The song "Kill the King" appeared on this album before it was recorded for a studio album. A studio version appears on the follow-up release, 1978's Long Live Rock 'n' Roll.

The single "Kill the King", with "Man on the Silver Mountain" and "Mistreated" as double B-sides, was released in the UK in September 1977. This was Rainbow's debut in the UK Singles Chart, peaking at No. 44. After the commercial success of "Since You Been Gone", "All Night Long" and "I Surrender", "Kill the King" was re-released in 1981 this time climbing to No. 41. Songwriter and lead singer Ronnie James Dio claimed that the violent imagery in the song is actually about a chess game.

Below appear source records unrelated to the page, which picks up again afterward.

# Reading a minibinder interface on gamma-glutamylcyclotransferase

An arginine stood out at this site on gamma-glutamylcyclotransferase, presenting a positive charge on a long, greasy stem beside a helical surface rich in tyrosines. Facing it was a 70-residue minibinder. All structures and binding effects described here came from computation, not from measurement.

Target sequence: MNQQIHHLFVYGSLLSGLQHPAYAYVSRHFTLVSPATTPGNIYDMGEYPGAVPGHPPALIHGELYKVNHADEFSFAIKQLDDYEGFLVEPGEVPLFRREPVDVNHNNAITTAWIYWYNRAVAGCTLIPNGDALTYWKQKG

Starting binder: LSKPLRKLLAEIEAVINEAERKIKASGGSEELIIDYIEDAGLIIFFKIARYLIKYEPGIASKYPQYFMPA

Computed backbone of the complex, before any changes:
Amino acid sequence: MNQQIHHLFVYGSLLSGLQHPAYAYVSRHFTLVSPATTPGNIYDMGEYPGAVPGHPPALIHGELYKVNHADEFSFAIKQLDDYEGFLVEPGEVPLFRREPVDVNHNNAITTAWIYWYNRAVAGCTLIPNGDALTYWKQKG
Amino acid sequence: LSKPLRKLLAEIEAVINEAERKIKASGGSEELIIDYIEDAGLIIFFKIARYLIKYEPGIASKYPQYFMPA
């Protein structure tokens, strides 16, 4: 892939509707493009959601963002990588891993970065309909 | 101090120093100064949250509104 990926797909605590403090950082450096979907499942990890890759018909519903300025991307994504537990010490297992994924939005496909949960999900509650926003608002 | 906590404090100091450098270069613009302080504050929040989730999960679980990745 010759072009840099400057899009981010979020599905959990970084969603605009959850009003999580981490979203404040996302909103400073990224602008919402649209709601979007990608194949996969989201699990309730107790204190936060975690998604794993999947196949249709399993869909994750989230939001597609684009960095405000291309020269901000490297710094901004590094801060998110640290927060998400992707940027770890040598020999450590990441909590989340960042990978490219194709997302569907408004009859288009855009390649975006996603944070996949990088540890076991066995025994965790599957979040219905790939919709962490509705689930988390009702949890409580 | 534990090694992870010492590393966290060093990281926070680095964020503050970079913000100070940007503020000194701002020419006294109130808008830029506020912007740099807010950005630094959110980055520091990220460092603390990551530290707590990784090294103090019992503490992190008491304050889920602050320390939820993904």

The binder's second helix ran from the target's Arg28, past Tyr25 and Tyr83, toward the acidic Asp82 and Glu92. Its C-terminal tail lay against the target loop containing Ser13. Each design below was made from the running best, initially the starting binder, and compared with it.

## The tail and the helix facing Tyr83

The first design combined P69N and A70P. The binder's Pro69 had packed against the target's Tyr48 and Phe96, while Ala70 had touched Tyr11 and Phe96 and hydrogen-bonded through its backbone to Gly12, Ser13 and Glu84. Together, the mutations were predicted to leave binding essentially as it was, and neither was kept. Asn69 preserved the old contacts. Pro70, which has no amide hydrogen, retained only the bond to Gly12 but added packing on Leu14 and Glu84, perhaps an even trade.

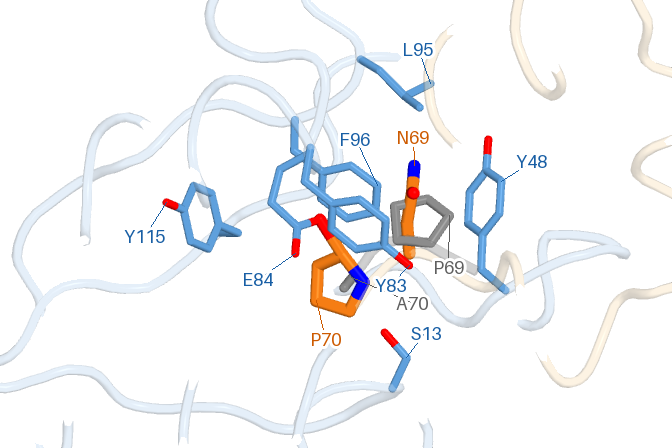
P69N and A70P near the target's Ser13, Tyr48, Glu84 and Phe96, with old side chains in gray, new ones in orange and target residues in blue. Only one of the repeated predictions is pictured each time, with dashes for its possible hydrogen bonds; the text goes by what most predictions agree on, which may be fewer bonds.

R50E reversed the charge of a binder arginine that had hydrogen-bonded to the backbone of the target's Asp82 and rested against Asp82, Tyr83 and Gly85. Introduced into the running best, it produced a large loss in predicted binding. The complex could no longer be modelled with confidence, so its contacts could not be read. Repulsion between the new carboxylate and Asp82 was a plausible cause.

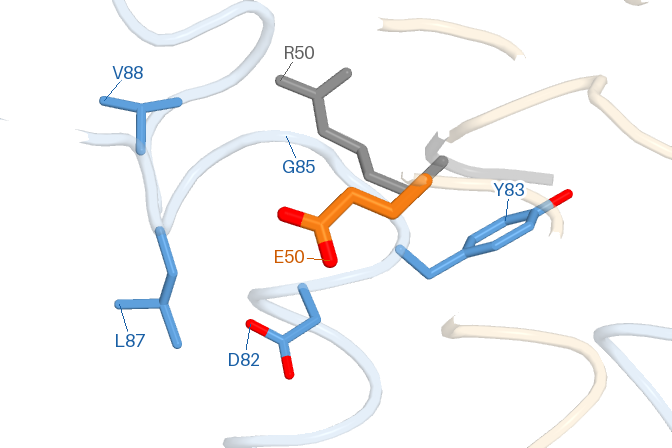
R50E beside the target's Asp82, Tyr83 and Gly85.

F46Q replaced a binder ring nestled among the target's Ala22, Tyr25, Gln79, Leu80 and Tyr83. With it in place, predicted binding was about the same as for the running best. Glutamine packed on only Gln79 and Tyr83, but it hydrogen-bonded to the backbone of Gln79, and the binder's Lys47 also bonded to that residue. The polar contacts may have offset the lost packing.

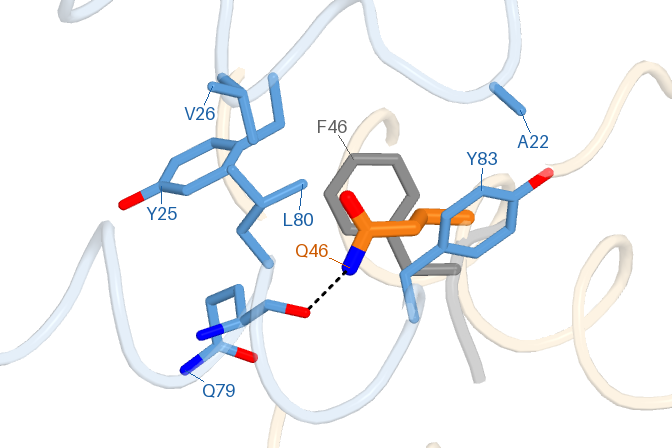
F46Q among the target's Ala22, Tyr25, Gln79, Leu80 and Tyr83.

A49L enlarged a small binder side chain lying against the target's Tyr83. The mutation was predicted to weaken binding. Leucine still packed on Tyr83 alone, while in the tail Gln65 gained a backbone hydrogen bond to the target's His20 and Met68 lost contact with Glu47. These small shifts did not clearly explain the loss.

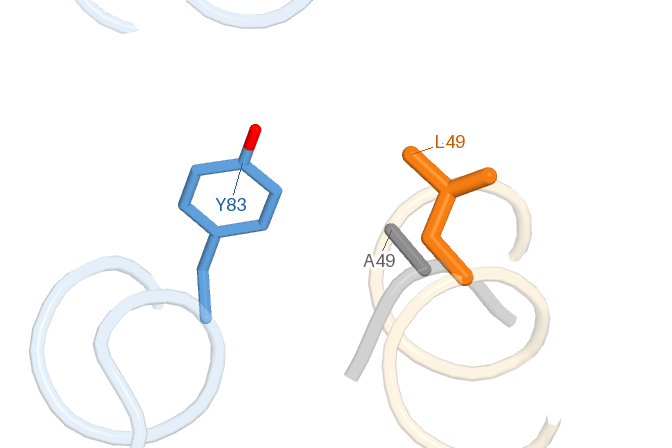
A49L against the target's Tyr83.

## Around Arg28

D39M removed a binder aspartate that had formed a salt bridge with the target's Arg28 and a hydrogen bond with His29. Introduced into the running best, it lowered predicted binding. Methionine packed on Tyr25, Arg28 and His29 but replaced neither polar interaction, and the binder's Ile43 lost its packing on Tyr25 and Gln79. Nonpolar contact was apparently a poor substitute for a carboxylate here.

Another example of a Rainbow concert of the time was the 1991 release Live in Germany 1976, which featured unedited concert performances and includes both tour staple "Stargazer" and the usual encore "Do You Close Your Eyes".

The deluxe edition was released on 13 November 2012 in Europe. The second disc was originally planned to contain tracks from the concert hall at the "Orix Theater" (formerly Osaka Kōsei Nenkin Kaikan) in Osaka, Japan (9 December 1976). Instead the second disc contains tracks from the final Rainbow gig in Tokyo, Japan at the Nippon Budokan Hall on 16 December 1976.

Professional ratings
Review scores
| Source | Rating |
| AllMusic | Star |
| Collector's Guide to Heavy Metal | 5/10 |
| The Encyclopedia of Popular Music | Star |
| Rolling Stone | (unfavorable) |

== Track listing ==

Side 1
| No. | Title | Writer(s) | Recording source | Length |
|---|---|---|---|---|
| 1. | "Kill the King" | Ritchie Blackmore, Ronnie James Dio, Cozy Powell | Nuremberg 28 September 1976 (first 1:03) Munich 29 September 1976 (remainder of the song) | 5:32 |
| 2. | "Medley: Man on the Silver Mountain/Blues/Starstruck" | Blackmore, Dio/Blackmore/Blackmore, Dio | Tokyo 16 December 1976 - Afternoon Show ("Man on the Silver Mountain") Tokyo 16 December 1976 - Evening Show ("Blues" and "Starstruck") | 11:12 |

Side 2
| No. | Title | Writer(s) | Recording source | Length |
|---|---|---|---|---|
| 3. | "Catch the Rainbow" | Blackmore, Dio | Osaka 9 December 1976 | 15:35 |

Side 3
| No. | Title | Writer(s) | Recording source | Length |
|---|---|---|---|---|
| 4. | "Mistreated" (Deep Purple cover) | Blackmore, David Coverdale | Cologne 25 September 1976 | 13:03 |

Side 4
| No. | Title | Writer(s) | Recording source | Length |
|---|---|---|---|---|
| 5. | "Sixteenth Century Greensleeves" | Blackmore, Dio | Tokyo 16 December 1976 (Evening Show) | 7:36 |
| 6. | "Still I'm Sad" (The Yardbirds cover) | Paul Samwell-Smith, Jim McCarty | Nuremberg 28 September 1976 | 11:01 |

Deluxe Edition Disc 2 (All tracks from Nippon Budokan Hall, 16 December 1976 - Evening Show)
| No. | Title | Length |
|---|---|---|
| 1. | "Kill The King" | 5:55 |
| 2. | "Mistreated" | 12:13 |
| 3. | "Sixteenth Century Greensleeves" | 8:22 |
| 4. | "Catch The Rainbow" | 18:14 |
| 5. | "Medley: Man On The Silver Mountain/Blues/Starstruck" | 16:21 |
| 6. | "Do You Close Your Eyes" (Blackmore, Dio) | 10:32 |

==Personnel==
- Rainbow
- Ritchie Blackmore – guitars
- Ronnie James Dio – vocals
- Tony Carey – keyboards, orchestron
- Jimmy Bain – bass
- Cozy Powell – drums

== Charts ==

| Chart (1977) | Peak position |
|---|---|
| Australian Albums (Kent Music Report) | 22 |
| Austrian Albums (Ö3 Austria) | 15 |
| Dutch Albums (Album Top 100) | 17 |
| Finnish Albums (The Official Finnish Charts) | 21 |
| German Albums (Offizielle Top 100) | 28 |
| Japanese Albums (Oricon) | 6 |
| New Zealand Albums (RMNZ) | 29 |
| Swedish Albums (Sverigetopplistan) | 25 |
| UK Albums (OCC) | 7 |
| US Billboard 200 | 65 |

| Chart (2012) | Peak position |
|---|---|
| UK Rock & Metal Albums (OCC) | 31 |

==Certifications==

| Region | Certification | Certified units/sales |
| Japan (RIAJ) | Gold | 100,000 |
| United Kingdom (BPI) | Silver | 60,000^{^} |
^{^} Shipments figures based on certification alone.